Le concert s'est ouvert comme une invitation au voyage. Le public a ainsi pu naviguer entre la
nostalgie urbaine d'une nuit solitaire à New York « Quiet City » de Aaron Copland, et l'évasion totale
vers les grands espaces sauvages et majestueux du Mexique. Un contraste saisissant, maîtrisé de bout
en bout par les musiciens.
Le point d'orgue de la soirée est sans conteste venu de la participation de deux jeunes talents
mexicains. Anna Lopez à la flûte et Ricardo Loera au trombone ont littéralement électrisé la nef de
l'édifice. Le public a eu le privilège de découvrir des pièces inédites : des créations en version
orchestrale signées par des compositeurs mexicains actuels, Nubia Jaime Don Juan et Antonio
Salvador.
Avec une énergie communicative et une technique irréprochable, les deux solistes ont sublimé ces
musiques flamboyantes, offrant un instantané vibrant de la création musicale de leur pays. Leur
complicité et leur virtuosité ont déclenché des tonnerres d’applaudissements parmi les spectateurs
conquis.
Face à un public enthousiaste, l'ensemble instrumental avait réservé une dernière surprise en guise
de rappel.
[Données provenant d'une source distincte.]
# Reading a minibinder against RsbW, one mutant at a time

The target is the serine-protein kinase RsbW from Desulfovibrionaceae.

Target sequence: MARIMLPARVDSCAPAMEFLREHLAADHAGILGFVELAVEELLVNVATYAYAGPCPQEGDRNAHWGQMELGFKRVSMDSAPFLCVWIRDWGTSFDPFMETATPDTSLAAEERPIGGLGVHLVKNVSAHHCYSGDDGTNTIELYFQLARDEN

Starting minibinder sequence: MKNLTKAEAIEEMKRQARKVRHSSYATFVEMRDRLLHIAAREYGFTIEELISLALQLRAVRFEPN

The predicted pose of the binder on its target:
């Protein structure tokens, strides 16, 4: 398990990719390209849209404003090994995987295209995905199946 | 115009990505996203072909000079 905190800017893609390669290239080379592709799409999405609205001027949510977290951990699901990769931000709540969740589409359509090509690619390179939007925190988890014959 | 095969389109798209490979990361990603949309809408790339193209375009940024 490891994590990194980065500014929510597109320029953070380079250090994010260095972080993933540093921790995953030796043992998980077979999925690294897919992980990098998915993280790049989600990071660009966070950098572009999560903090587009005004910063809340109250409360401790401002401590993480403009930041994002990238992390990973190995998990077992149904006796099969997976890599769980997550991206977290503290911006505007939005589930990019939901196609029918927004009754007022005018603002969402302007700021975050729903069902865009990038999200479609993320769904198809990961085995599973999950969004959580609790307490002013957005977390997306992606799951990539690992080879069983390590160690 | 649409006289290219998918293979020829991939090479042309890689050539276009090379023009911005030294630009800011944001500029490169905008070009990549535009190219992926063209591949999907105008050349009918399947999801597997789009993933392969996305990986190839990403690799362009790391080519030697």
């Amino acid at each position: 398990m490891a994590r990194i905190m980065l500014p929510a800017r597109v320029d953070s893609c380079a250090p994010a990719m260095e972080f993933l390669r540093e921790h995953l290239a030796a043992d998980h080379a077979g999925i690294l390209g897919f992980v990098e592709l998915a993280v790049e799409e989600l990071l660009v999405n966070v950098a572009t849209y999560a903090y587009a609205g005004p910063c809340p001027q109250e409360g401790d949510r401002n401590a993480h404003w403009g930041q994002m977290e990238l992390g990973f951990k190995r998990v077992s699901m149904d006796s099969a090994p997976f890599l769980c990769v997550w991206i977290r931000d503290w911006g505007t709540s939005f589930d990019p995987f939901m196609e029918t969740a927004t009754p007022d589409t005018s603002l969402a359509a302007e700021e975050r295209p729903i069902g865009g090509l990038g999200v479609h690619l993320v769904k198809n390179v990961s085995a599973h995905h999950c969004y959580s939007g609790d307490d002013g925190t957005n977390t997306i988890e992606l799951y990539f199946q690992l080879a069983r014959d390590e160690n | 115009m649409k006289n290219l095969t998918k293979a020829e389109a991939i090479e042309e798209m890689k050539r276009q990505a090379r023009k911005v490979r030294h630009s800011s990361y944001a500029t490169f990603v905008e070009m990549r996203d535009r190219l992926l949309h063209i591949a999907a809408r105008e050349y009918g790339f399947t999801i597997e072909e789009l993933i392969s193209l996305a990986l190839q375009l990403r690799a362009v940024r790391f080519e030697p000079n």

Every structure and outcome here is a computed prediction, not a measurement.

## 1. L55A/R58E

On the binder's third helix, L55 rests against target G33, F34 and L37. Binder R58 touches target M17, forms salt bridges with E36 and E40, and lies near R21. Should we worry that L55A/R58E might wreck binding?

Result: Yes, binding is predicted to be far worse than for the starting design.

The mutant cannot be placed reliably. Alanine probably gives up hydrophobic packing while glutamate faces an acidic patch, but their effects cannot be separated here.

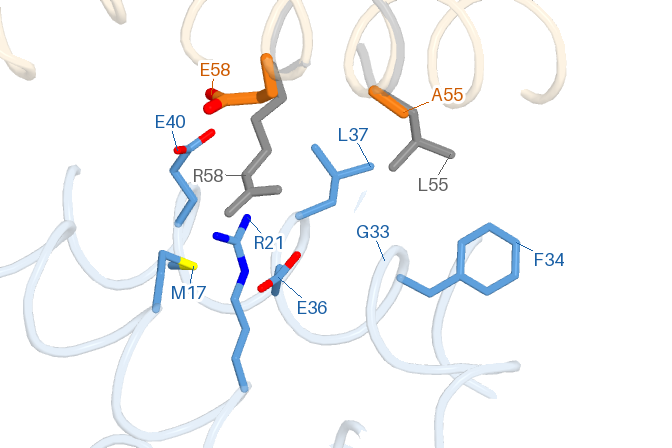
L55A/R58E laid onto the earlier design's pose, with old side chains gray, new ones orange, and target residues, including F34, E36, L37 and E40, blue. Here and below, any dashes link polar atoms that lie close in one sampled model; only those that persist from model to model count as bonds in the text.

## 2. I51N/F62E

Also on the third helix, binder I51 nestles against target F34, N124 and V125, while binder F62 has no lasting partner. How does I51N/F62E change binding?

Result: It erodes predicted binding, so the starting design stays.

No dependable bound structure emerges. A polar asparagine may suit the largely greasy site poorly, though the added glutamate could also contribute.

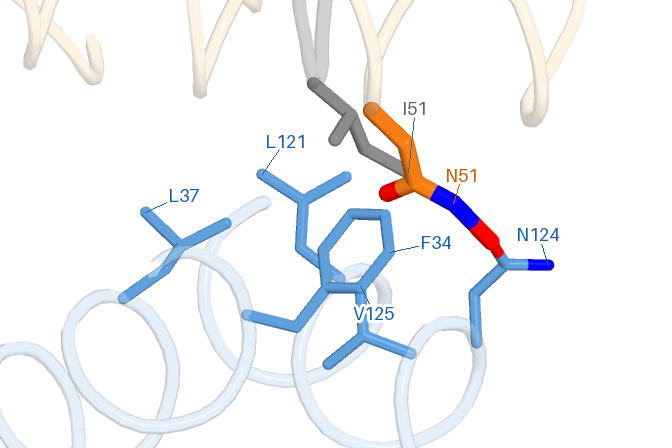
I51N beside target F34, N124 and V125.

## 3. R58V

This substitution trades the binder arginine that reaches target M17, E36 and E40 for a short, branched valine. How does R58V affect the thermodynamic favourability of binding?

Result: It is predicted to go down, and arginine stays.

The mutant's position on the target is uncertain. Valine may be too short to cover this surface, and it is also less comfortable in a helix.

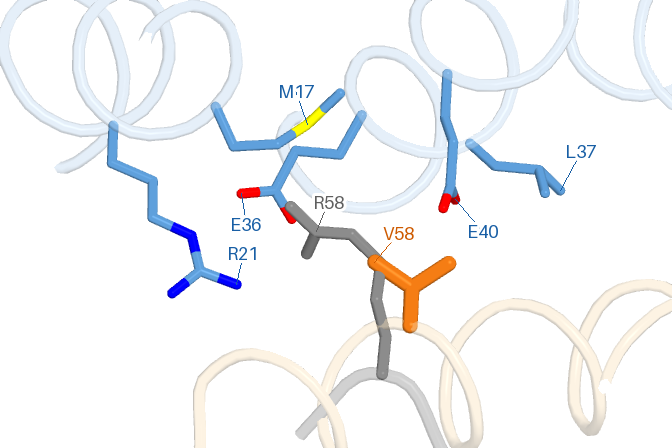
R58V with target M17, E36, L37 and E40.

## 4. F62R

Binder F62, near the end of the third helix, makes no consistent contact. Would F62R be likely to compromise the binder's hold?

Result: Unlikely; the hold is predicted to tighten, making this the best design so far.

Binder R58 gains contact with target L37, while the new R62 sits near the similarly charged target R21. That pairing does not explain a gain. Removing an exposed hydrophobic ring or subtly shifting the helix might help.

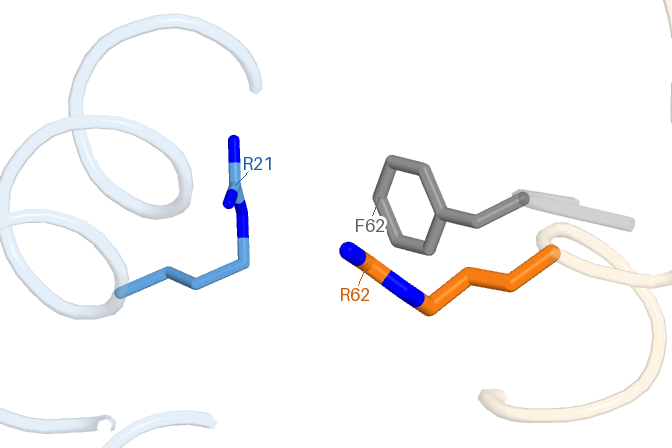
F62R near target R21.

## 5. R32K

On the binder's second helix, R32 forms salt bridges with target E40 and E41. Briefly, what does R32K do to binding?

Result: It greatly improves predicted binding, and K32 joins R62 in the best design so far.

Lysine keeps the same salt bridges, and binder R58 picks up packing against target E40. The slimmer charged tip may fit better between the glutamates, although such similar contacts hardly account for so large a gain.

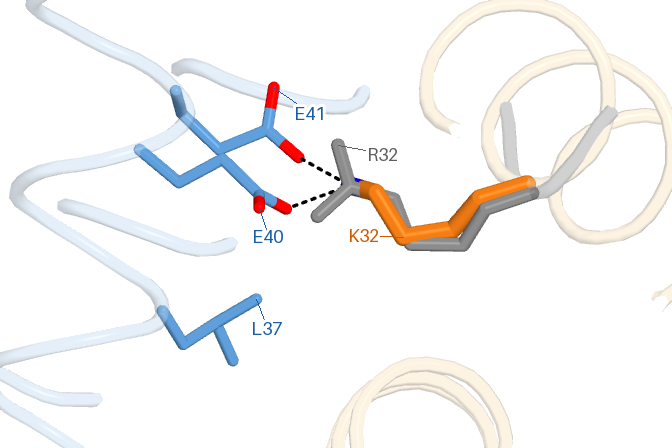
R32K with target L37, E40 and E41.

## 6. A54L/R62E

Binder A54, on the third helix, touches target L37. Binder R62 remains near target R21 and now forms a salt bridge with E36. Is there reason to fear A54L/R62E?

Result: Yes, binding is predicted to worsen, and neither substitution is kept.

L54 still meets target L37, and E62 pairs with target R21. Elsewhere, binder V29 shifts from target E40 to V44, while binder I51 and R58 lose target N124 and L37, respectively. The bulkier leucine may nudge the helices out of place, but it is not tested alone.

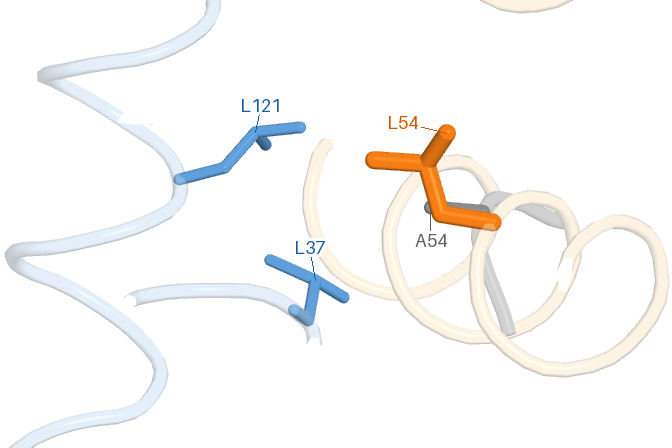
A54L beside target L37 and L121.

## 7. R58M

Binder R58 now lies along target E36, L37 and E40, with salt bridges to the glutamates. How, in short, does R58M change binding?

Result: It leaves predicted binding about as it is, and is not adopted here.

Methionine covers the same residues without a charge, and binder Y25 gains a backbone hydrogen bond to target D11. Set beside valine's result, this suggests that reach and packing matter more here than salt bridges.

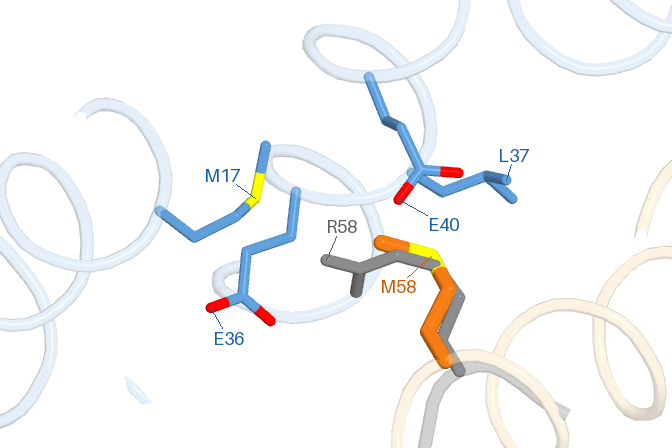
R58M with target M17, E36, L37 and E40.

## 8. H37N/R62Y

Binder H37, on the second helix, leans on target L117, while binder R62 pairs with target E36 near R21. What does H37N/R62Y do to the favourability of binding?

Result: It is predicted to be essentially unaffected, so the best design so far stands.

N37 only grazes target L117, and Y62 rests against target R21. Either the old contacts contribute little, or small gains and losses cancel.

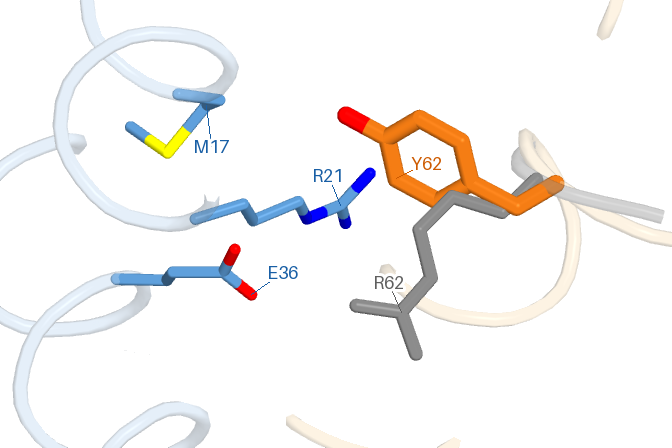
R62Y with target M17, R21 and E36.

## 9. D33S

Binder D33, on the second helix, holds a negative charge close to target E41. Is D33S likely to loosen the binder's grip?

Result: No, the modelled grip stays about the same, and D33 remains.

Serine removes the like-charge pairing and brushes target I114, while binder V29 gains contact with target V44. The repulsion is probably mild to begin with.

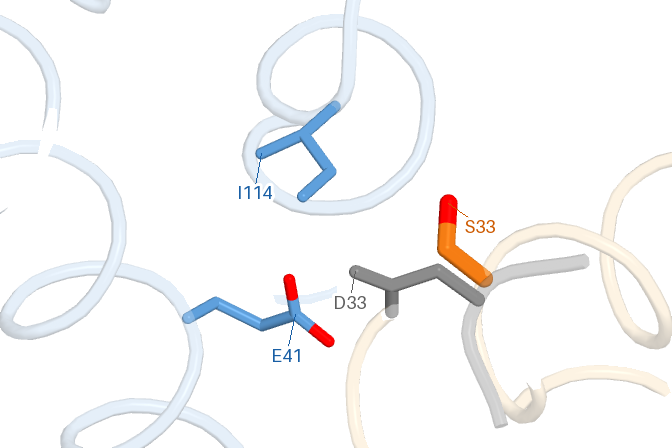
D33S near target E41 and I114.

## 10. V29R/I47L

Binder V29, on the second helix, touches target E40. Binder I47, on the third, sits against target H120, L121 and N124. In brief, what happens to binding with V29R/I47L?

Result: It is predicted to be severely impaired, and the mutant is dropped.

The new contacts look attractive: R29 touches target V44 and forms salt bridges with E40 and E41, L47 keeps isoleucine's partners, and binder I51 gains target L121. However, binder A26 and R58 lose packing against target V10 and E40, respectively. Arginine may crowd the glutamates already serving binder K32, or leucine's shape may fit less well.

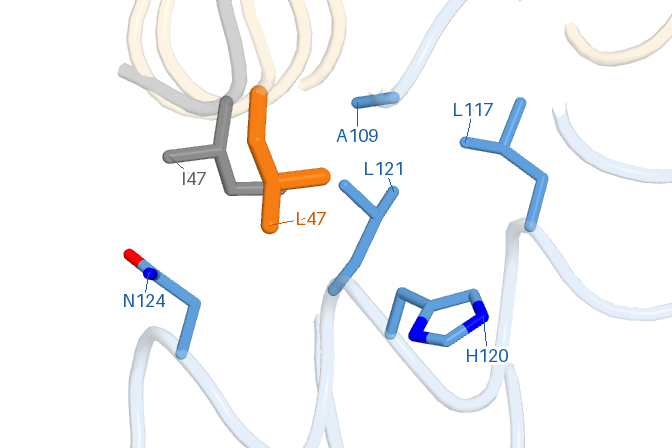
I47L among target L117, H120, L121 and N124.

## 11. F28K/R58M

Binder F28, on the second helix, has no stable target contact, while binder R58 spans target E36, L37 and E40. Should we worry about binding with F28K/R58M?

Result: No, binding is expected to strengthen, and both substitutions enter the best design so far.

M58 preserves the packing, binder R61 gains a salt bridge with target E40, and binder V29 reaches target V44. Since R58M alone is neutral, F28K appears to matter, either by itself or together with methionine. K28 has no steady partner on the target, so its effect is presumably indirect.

L'orchestre et ses solistes ont lancé les notes d'une polka traditionnelle mexicaine :
« Jesusita in Chihuahua ».
Rythmée par les applaudissements du public ravi, cette conclusion en apothéose a scellé le succès
d'une soirée mémorable, suspendue entre deux continents.
Françoise Lebedel
Des extraits vidéos à venir...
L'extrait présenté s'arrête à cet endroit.